Мужчины.
Он как-то всегда думал о жертвах только как о мужчинах. Мужчины страдали, в то время как женщины утешали их. Женщины в Корее возникали как Божий дар, ясноглазые, нежные и пахнущие душистым мылом. Награда для тех, кто выжил, напоминание о том, что в мире еще существуют красота и доброта.
Все эти годы он совсем не думал, что женщины тоже приносят с войны собственные кошмары.
Майкл вздохнул. Надо было быть сообразительней. Хотя бы немного.
– Я все понял, дружище. Что мне теперь делать?
– Ты же говорил, что тебе нужна женщина?
– Не пойму, с чего все началось. Так что же мне все-таки делать?
– Действуй так же, как если бы встретился с кем-то из ребят.
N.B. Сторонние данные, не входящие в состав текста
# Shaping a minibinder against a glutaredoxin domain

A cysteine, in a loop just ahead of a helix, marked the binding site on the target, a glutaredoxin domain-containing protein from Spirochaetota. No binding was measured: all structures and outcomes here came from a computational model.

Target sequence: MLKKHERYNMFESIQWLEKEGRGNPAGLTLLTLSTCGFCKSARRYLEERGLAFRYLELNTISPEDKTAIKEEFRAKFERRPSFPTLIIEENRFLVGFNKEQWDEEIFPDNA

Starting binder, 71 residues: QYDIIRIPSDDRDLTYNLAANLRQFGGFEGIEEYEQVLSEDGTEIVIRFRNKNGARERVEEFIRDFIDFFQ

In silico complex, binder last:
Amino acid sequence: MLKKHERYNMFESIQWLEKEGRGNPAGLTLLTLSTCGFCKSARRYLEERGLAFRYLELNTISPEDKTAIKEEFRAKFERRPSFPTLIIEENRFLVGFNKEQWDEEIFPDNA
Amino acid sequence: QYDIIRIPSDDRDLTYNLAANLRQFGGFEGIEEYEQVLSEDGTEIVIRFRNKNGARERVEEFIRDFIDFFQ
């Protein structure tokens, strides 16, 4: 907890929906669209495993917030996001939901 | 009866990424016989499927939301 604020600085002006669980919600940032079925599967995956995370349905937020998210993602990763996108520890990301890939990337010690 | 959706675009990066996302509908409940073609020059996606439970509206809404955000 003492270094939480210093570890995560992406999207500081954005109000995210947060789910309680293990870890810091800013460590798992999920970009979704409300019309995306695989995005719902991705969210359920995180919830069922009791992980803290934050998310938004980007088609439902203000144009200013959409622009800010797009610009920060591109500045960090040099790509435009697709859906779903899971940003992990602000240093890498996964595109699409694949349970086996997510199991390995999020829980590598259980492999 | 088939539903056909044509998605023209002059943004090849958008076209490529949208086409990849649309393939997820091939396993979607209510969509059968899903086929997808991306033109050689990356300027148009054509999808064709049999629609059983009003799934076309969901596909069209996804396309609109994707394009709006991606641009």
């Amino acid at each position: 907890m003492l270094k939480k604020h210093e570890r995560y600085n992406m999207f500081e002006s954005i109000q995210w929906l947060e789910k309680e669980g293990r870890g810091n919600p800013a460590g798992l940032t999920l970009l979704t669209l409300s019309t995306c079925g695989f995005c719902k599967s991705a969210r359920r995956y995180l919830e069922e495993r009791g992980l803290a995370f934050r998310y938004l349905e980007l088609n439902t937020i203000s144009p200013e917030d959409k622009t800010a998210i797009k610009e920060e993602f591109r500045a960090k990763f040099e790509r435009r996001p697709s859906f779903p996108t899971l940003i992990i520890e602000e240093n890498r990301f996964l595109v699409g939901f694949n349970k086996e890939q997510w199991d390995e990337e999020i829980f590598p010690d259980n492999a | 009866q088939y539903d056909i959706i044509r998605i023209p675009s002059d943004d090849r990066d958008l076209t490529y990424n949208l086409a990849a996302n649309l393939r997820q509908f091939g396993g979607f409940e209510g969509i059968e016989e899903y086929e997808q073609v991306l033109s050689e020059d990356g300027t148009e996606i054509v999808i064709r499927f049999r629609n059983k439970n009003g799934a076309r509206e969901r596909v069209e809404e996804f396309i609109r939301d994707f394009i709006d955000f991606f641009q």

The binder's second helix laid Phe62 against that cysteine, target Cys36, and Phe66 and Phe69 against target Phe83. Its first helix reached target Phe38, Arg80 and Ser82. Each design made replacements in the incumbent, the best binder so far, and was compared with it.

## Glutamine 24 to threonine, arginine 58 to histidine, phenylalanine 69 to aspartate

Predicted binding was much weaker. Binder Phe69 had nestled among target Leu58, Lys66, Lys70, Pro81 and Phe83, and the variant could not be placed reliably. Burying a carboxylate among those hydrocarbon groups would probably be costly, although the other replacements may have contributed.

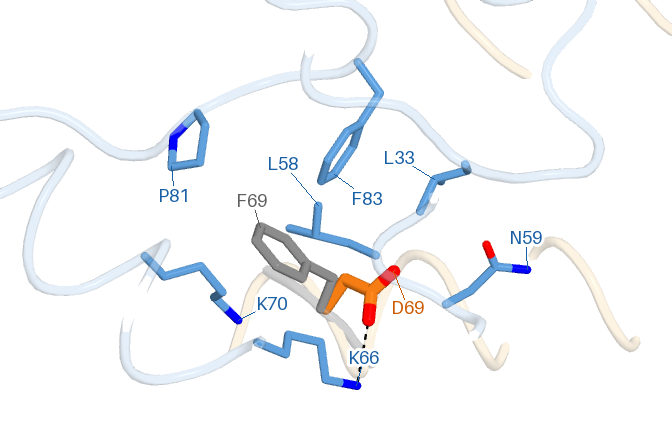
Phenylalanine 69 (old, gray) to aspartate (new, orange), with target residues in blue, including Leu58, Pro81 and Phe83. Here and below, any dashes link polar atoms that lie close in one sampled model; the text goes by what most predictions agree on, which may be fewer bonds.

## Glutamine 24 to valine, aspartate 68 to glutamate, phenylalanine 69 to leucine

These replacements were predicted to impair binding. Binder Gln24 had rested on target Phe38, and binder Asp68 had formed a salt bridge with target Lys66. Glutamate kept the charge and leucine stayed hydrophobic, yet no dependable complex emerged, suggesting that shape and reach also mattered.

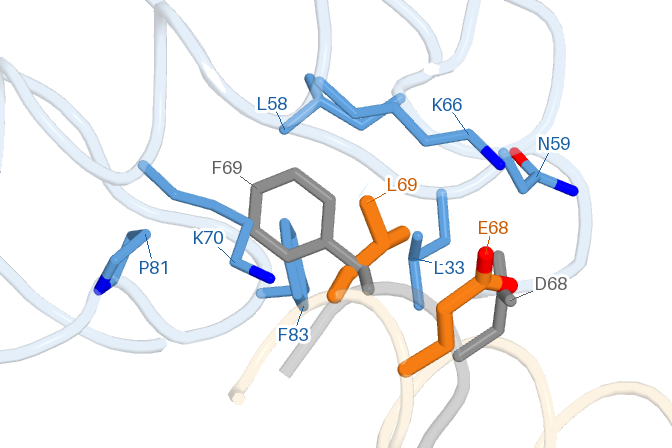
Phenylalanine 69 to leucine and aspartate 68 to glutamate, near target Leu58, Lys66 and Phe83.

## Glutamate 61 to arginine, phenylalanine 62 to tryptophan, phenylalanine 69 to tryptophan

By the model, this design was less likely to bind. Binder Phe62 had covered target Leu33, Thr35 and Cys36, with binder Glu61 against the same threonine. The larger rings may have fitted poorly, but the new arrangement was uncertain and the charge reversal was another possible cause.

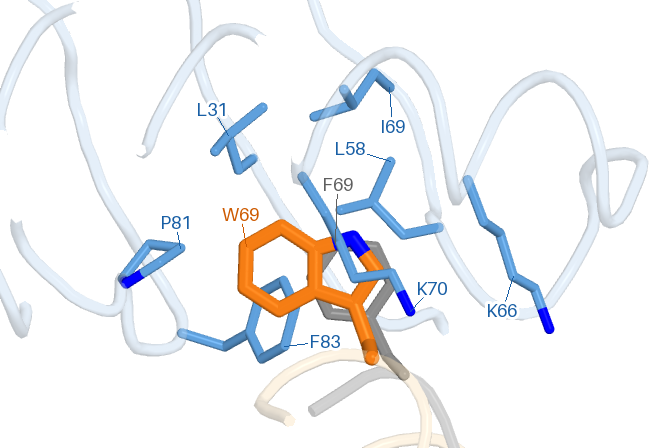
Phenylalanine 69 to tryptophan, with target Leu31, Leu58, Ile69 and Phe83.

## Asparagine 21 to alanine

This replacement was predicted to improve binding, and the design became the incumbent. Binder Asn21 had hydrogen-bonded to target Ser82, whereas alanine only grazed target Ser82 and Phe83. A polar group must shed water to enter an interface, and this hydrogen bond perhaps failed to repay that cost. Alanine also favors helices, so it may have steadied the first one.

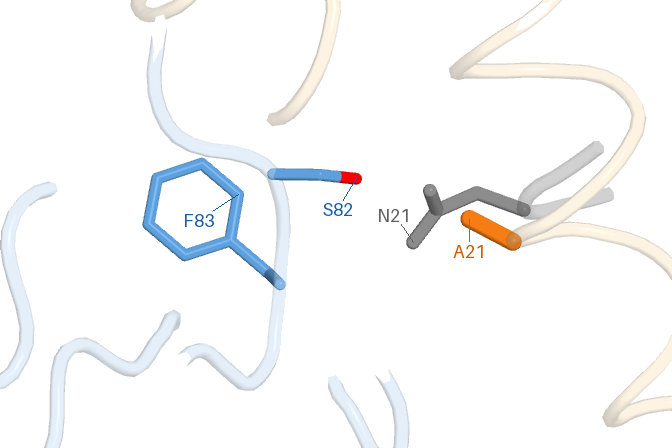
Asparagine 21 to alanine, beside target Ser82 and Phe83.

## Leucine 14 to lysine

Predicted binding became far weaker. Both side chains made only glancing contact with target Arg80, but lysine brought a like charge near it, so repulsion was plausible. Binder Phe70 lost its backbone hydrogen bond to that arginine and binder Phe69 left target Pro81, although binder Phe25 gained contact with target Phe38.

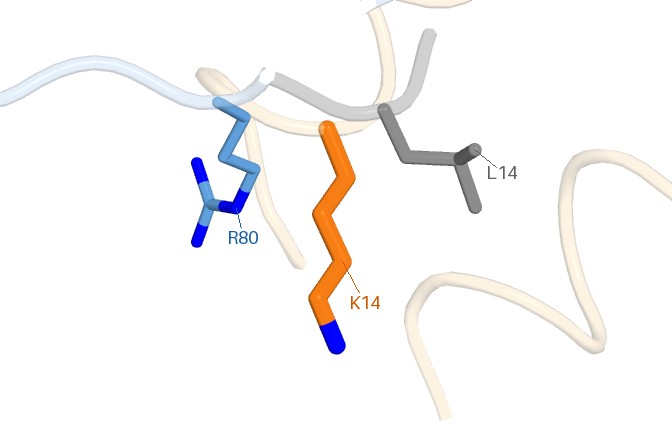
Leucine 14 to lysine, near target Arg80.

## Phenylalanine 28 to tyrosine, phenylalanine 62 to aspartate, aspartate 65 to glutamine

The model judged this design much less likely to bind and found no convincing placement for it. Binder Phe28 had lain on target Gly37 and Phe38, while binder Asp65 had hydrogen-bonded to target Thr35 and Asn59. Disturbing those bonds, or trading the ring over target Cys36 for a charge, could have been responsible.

Побудь там, пока я не сумею тебе помочь.
Майкл подумал об обязанностях, ждавших его дома, о дочери, которая беспокоилась, не имея от него вестей со вчерашнего дня. Затем вспомнил, как Мэдж сжимала в руках свою кружку в этой сверкающей белизной кухне – инстинктивный жест человека, которому больше не обо что согреться, когда ему холодно. А в Корее было холодно. Очень холодно.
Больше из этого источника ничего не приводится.